WHAT THE TASK REQUIRES: Word for word, please restate each record and pass over the pictures.

----

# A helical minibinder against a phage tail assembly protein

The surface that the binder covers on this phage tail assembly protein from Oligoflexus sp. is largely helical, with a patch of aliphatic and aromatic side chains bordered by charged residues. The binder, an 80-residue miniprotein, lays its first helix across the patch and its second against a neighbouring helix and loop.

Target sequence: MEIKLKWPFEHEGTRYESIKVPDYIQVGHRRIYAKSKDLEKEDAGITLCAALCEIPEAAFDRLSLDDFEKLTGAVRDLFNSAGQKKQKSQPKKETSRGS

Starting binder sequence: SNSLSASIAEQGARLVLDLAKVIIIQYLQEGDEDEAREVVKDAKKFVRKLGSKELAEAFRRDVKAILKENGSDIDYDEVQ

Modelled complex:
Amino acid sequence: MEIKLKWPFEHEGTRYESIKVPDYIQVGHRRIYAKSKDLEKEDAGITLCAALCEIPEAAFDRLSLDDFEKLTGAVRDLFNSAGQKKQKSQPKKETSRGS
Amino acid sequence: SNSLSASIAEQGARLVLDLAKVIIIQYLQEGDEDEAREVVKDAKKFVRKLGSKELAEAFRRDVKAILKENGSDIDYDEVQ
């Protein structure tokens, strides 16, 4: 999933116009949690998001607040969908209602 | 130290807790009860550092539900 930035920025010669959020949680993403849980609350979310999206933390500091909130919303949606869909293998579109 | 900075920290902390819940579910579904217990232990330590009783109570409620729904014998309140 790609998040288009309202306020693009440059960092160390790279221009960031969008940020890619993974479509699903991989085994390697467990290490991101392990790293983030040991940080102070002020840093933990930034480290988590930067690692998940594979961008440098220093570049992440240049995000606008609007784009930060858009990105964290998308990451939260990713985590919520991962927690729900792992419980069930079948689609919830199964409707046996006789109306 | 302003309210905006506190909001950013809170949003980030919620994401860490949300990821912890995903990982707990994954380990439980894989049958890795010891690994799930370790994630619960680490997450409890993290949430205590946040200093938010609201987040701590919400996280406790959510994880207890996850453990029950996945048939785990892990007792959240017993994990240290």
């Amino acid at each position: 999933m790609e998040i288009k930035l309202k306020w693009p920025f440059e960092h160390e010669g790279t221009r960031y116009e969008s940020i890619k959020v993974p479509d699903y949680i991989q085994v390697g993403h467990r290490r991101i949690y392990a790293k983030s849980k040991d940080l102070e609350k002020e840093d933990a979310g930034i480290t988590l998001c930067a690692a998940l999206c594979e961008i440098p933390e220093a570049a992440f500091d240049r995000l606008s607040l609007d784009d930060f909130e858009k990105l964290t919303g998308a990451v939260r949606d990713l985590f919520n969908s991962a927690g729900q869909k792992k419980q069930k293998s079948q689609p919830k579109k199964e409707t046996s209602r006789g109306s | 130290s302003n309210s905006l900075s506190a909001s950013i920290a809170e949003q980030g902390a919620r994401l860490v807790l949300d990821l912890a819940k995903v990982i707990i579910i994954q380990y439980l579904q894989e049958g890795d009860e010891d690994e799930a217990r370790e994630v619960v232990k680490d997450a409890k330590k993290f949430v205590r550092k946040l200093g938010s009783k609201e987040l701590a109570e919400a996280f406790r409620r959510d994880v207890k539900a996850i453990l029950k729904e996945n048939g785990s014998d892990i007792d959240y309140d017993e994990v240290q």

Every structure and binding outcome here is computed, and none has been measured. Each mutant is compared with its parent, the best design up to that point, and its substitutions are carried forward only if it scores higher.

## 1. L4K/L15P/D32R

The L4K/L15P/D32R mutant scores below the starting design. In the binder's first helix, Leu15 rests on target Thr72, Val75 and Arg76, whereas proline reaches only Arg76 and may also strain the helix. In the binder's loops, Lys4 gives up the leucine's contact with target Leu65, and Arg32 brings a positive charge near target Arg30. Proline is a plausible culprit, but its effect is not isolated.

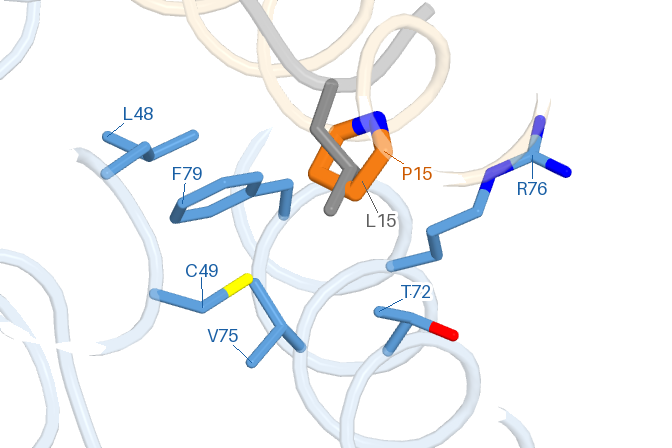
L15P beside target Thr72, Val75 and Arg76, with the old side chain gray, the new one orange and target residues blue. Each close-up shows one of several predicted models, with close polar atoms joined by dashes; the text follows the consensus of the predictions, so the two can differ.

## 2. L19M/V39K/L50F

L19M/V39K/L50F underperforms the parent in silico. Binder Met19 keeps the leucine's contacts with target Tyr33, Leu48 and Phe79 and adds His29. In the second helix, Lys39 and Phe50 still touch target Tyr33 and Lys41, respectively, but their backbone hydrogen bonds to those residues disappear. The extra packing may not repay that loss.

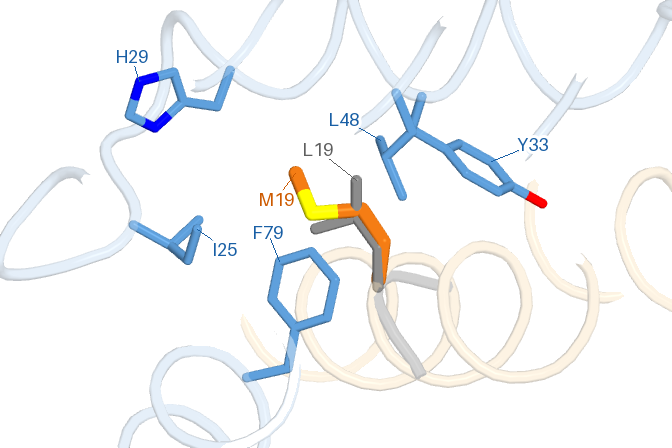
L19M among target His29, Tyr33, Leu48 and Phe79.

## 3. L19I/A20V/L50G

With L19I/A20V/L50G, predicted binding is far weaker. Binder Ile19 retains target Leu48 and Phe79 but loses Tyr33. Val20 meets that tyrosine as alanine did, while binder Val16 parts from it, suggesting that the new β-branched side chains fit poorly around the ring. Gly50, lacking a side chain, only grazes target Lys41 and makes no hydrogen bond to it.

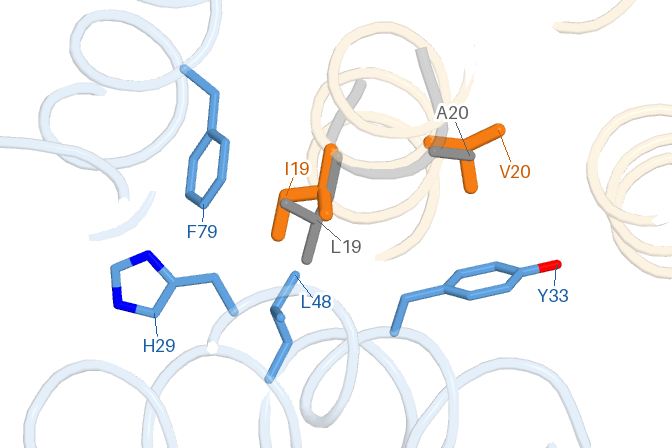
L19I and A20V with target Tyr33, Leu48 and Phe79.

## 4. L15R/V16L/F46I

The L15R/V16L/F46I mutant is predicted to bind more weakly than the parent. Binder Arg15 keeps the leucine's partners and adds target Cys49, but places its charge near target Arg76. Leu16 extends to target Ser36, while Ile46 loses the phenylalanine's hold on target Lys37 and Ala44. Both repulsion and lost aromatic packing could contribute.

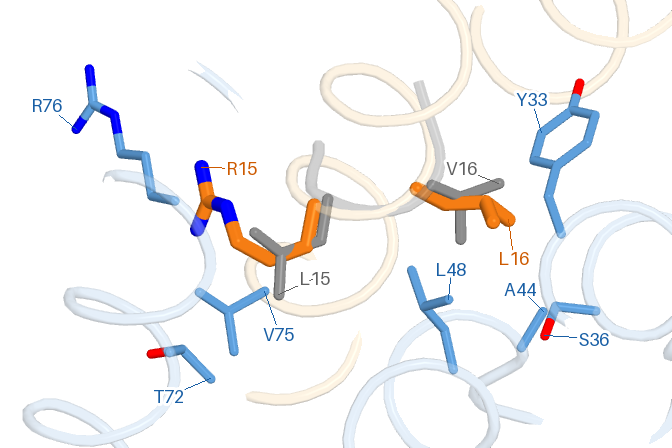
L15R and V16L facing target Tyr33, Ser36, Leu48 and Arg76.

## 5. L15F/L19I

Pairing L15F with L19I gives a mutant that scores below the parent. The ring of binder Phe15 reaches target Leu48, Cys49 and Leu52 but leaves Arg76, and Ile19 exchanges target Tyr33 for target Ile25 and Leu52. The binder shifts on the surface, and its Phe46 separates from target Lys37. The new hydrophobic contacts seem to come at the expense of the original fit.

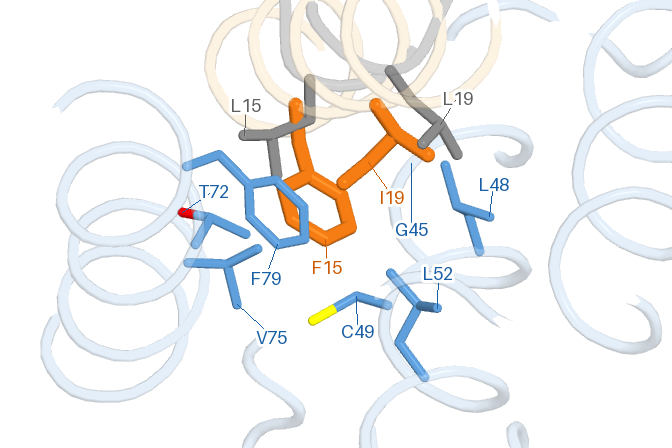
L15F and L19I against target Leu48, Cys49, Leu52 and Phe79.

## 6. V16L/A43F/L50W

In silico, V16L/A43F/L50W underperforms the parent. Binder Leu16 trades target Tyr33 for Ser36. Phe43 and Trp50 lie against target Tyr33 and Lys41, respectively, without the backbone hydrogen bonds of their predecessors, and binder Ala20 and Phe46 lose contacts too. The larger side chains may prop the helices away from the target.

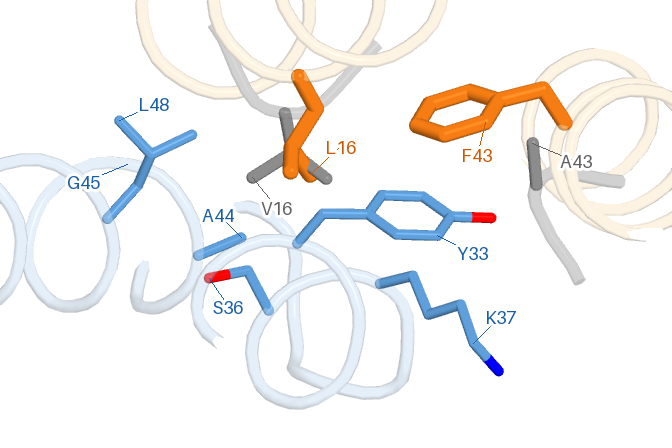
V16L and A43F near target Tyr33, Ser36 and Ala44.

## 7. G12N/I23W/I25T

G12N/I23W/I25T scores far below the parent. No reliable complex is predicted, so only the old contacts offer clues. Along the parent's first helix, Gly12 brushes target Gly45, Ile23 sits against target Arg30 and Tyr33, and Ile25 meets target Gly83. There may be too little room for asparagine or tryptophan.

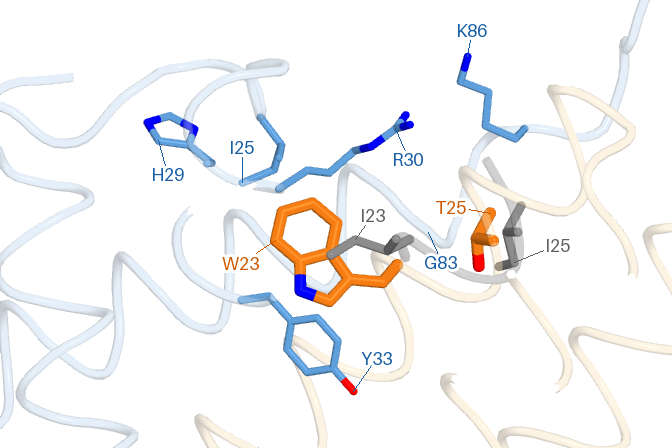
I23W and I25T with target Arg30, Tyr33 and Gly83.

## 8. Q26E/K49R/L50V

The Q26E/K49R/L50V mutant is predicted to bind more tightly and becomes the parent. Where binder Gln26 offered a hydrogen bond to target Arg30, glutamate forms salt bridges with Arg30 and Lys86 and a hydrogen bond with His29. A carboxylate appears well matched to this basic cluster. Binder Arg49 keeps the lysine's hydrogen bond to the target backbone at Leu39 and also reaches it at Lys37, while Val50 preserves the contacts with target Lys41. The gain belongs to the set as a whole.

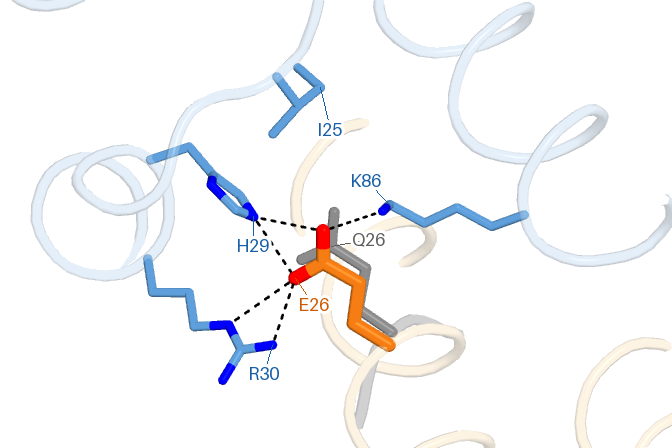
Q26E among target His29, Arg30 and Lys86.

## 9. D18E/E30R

----

RESPONSE:
# A helical minibinder against a phage tail assembly protein

The surface that the binder covers on this phage tail assembly protein from Oligoflexus sp. is largely helical, with a patch of aliphatic and aromatic side chains bordered by charged residues. The binder, an 80-residue miniprotein, lays its first helix across the patch and its second against a neighbouring helix and loop.

Target sequence: MEIKLKWPFEHEGTRYESIKVPDYIQVGHRRIYAKSKDLEKEDAGITLCAALCEIPEAAFDRLSLDDFEKLTGAVRDLFNSAGQKKQKSQPKKETSRGS

Starting binder sequence: SNSLSASIAEQGARLVLDLAKVIIIQYLQEGDEDEAREVVKDAKKFVRKLGSKELAEAFRRDVKAILKENGSDIDYDEVQ

Modelled complex:
Amino acid sequence: MEIKLKWPFEHEGTRYESIKVPDYIQVGHRRIYAKSKDLEKEDAGITLCAALCEIPEAAFDRLSLDDFEKLTGAVRDLFNSAGQKKQKSQPKKETSRGS
Amino acid sequence: SNSLSASIAEQGARLVLDLAKVIIIQYLQEGDEDEAREVVKDAKKFVRKLGSKELAEAFRRDVKAILKENGSDIDYDEVQ
């Protein structure tokens, strides 16, 4: 999933116009949690998001607040969908209602 | 130290807790009860550092539900 930035920025010669959020949680993403849980609350979310999206933390500091909130919303949606869909293998579109 | 900075920290902390819940579910579904217990232990330590009783109570409620729904014998309140 790609998040288009309202306020693009440059960092160390790279221009960031969008940020890619993974479509699903991989085994390697467990290490991101392990790293983030040991940080102070002020840093933990930034480290988590930067690692998940594979961008440098220093570049992440240049995000606008609007784009930060858009990105964290998308990451939260990713985590919520991962927690729900792992419980069930079948689609919830199964409707046996006789109306 | 302003309210905006506190909001950013809170949003980030919620994401860490949300990821912890995903990982707990994954380990439980894989049958890795010891690994799930370790994630619960680490997450409890993290949430205590946040200093938010609201987040701590919400996280406790959510994880207890996850453990029950996945048939785990892990007792959240017993994990240290």
């Amino acid at each position: 999933m790609e998040i288009k930035l309202k306020w693009p920025f440059e960092h160390e010669g790279t221009r960031y116009e969008s940020i890619k959020v993974p479509d699903y949680i991989q085994v390697g993403h467990r290490r991101i949690y392990a790293k983030s849980k040991d940080l102070e609350k002020e840093d933990a979310g930034i480290t988590l998001c930067a690692a998940l999206c594979e961008i440098p933390e220093a570049a992440f500091d240049r995000l606008s607040l609007d784009d930060f909130e858009k990105l964290t919303g998308a990451v939260r949606d990713l985590f919520n969908s991962a927690g729900q869909k792992k419980q069930k293998s079948q689609p919830k579109k199964e409707t046996s209602r006789g109306s | 130290s302003n309210s905006l900075s506190a909001s950013i920290a809170e949003q980030g902390a919620r994401l860490v807790l949300d990821l912890a819940k995903v990982i707990i579910i994954q380990y439980l579904q894989e049958g890795d009860e010891d690994e799930a217990r370790e994630v619960v232990k680490d997450a409890k330590k993290f949430v205590r550092k946040l200093g938010s009783k609201e987040l701590a109570e919400a996280f406790r409620r959510d994880v207890k539900a996850i453990l029950k729904e996945n048939g785990s014998d892990i007792d959240y309140d017993e994990v240290q």

Every structure and binding outcome here is computed, and none has been measured. Each mutant is compared with its parent, the best design up to that point, and its substitutions are carried forward only if it scores higher.

## 1. L4K/L15P/D32R

The L4K/L15P/D32R mutant scores below the starting design. In the binder's first helix, Leu15 rests on target Thr72, Val75 and Arg76, whereas proline reaches only Arg76 and may also strain the helix. In the binder's loops, Lys4 gives up the leucine's contact with target Leu65, and Arg32 brings a positive charge near target Arg30. Proline is a plausible culprit, but its effect is not isolated.

L15P beside target Thr72, Val75 and Arg76, with the old side chain gray, the new one orange and target residues blue. Each close-up shows one of several predicted models, with close polar atoms joined by dashes; the text follows the consensus of the predictions, so the two can differ.

## 2. L19M/V39K/L50F

L19M/V39K/L50F underperforms the parent in silico. Binder Met19 keeps the leucine's contacts with target Tyr33, Leu48 and Phe79 and adds His29. In the second helix, Lys39 and Phe50 still touch target Tyr33 and Lys41, respectively, but their backbone hydrogen bonds to those residues disappear. The extra packing may not repay that loss.

L19M among target His29, Tyr33, Leu48 and Phe79.

## 3. L19I/A20V/L50G

With L19I/A20V/L50G, predicted binding is far weaker. Binder Ile19 retains target Leu48 and Phe79 but loses Tyr33. Val20 meets that tyrosine as alanine did, while binder Val16 parts from it, suggesting that the new β-branched side chains fit poorly around the ring. Gly50, lacking a side chain, only grazes target Lys41 and makes no hydrogen bond to it.

L19I and A20V with target Tyr33, Leu48 and Phe79.

## 4. L15R/V16L/F46I

The L15R/V16L/F46I mutant is predicted to bind more weakly than the parent. Binder Arg15 keeps the leucine's partners and adds target Cys49, but places its charge near target Arg76. Leu16 extends to target Ser36, while Ile46 loses the phenylalanine's hold on target Lys37 and Ala44. Both repulsion and lost aromatic packing could contribute.

L15R and V16L facing target Tyr33, Ser36, Leu48 and Arg76.

## 5. L15F/L19I

Pairing L15F with L19I gives a mutant that scores below the parent. The ring of binder Phe15 reaches target Leu48, Cys49 and Leu52 but leaves Arg76, and Ile19 exchanges target Tyr33 for target Ile25 and Leu52. The binder shifts on the surface, and its Phe46 separates from target Lys37. The new hydrophobic contacts seem to come at the expense of the original fit.

L15F and L19I against target Leu48, Cys49, Leu52 and Phe79.

## 6. V16L/A43F/L50W

In silico, V16L/A43F/L50W underperforms the parent. Binder Leu16 trades target Tyr33 for Ser36. Phe43 and Trp50 lie against target Tyr33 and Lys41, respectively, without the backbone hydrogen bonds of their predecessors, and binder Ala20 and Phe46 lose contacts too. The larger side chains may prop the helices away from the target.

V16L and A43F near target Tyr33, Ser36 and Ala44.

## 7. G12N/I23W/I25T

G12N/I23W/I25T scores far below the parent. No reliable complex is predicted, so only the old contacts offer clues. Along the parent's first helix, Gly12 brushes target Gly45, Ile23 sits against target Arg30 and Tyr33, and Ile25 meets target Gly83. There may be too little room for asparagine or tryptophan.

I23W and I25T with target Arg30, Tyr33 and Gly83.

## 8. Q26E/K49R/L50V

The Q26E/K49R/L50V mutant is predicted to bind more tightly and becomes the parent. Where binder Gln26 offered a hydrogen bond to target Arg30, glutamate forms salt bridges with Arg30 and Lys86 and a hydrogen bond with His29. A carboxylate appears well matched to this basic cluster. Binder Arg49 keeps the lysine's hydrogen bond to the target backbone at Leu39 and also reaches it at Lys37, while Val50 preserves the contacts with target Lys41. The gain belongs to the set as a whole.

Q26E among target His29, Arg30 and Lys86.

## 9. D18E/E30R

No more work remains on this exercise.